Denotation of exception by definition is the bottom, _|_, the least element in poset corresponding to the given type. Thus, to satisfy monotonicity requirement, the following inequality needs to hold for any denotation f of Haskell function:
f(_|_) <= f(X)
Now, if we could catch exceptions, we could break this inequality by "recognizing" the bottom (catching the exception) and returning more defined value:
f x = case catch (seq x True) (\exception -> False) of
True -> -- there was no exception
undefined
False -> -- there was an exception, return defined value
42
Here's complete working demonstration (requires base-4 Control.Exception):
import Prelude hiding (catch)
import System.IO.Unsafe (unsafePerformIO)
import qualified Control.Exception as E
catch :: a -> (E.SomeException -> a) -> a
catch x h = unsafePerformIO $ E.catch (return $! x) (return . h)
f x = case catch (seq x True) (\exception -> False) of
True -> -- there was no exception
undefined
False -> -- there was an exception, return defined value
42
Another reason, as TomMD noted, is breaking referential transparency. You could replace equal things with equal and get another answer. (Equal in denotational sense, i.e. they denote the same value, not in == sense.)
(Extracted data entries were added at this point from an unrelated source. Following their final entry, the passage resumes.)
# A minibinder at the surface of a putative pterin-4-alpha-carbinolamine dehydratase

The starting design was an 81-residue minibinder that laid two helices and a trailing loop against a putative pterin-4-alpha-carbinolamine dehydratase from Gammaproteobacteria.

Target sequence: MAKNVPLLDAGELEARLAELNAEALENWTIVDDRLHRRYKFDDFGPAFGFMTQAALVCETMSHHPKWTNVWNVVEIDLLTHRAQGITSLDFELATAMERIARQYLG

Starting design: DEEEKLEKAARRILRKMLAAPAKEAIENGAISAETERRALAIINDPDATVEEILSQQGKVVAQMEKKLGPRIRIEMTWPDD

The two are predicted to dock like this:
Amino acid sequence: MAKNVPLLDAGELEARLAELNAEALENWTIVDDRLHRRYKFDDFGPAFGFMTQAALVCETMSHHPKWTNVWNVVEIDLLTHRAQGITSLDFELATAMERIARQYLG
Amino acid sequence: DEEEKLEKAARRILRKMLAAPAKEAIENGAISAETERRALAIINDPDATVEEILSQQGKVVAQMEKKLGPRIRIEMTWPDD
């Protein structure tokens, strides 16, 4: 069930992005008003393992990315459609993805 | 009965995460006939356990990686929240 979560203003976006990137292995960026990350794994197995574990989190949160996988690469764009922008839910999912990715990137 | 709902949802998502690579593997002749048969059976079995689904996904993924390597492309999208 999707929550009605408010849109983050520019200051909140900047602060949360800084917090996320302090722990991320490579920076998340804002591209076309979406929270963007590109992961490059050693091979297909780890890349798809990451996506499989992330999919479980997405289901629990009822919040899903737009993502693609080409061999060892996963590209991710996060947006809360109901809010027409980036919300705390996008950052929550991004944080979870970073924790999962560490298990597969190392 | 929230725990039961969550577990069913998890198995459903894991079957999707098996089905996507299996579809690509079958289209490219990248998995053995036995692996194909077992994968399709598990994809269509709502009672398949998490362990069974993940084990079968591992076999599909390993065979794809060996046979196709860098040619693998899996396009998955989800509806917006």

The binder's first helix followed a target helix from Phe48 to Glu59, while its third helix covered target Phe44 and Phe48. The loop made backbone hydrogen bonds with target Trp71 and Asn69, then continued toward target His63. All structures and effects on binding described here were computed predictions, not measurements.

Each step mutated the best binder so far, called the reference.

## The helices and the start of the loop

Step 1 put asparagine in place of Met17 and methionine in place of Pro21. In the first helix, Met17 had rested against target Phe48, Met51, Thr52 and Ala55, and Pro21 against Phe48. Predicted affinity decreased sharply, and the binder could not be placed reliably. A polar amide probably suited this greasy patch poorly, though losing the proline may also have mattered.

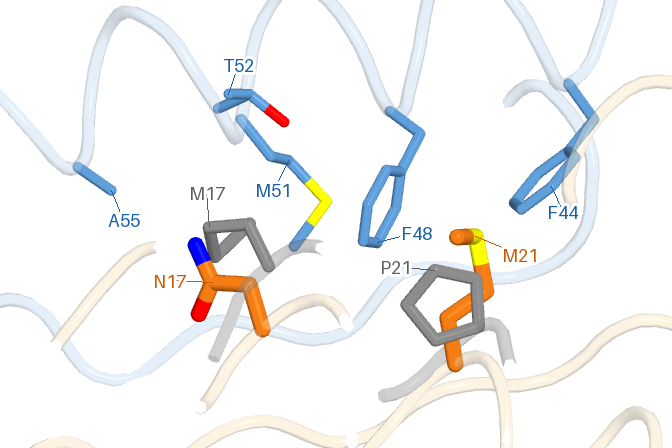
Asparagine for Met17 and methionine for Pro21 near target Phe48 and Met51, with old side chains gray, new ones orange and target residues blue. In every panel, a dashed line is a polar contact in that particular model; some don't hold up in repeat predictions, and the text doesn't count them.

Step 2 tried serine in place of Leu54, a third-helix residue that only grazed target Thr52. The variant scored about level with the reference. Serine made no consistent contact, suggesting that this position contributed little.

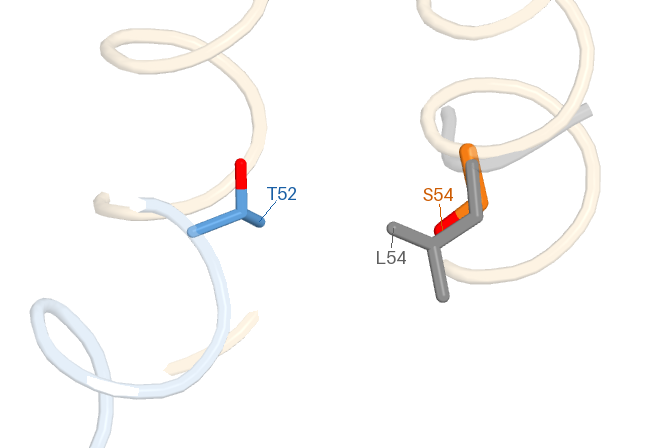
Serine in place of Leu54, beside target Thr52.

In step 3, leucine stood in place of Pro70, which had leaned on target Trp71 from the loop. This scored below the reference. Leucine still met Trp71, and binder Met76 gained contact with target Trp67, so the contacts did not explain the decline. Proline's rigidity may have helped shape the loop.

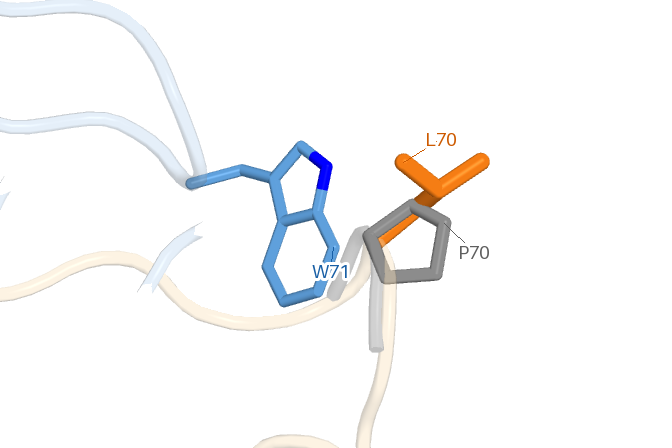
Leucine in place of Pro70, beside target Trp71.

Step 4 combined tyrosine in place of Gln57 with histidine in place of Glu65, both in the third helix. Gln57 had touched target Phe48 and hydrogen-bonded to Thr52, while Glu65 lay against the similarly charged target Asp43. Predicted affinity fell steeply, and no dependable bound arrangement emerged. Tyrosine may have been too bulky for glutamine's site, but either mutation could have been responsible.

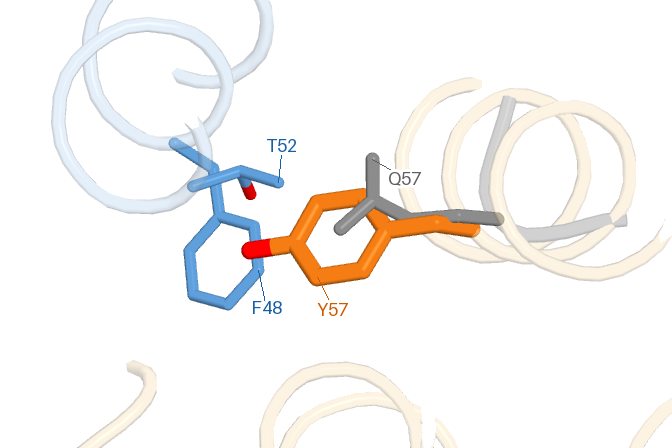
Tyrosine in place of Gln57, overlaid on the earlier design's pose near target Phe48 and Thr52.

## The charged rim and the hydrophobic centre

How would we do this? Consider the following expression:
let x = x in x
This is a non-terminating recursion, so it never returns us any information and thus is denoted also by _|_. If we were able to catch exceptions, we could write function f such as
f undefined = 0
f (let x = x in x) = _|_
(The latter is always true for strict functions, because Haskell provides no means to detect non-terminating computation -- and cannot in principle, because of the Halting problem.)
Roman Cheplyaka
2010-09-04 20:09:43
Okay. This seems to be one of the difficult mathematical backrounds behind haskell. Thank you for your brief description.
FUZxxl
2010-09-05 02:12:34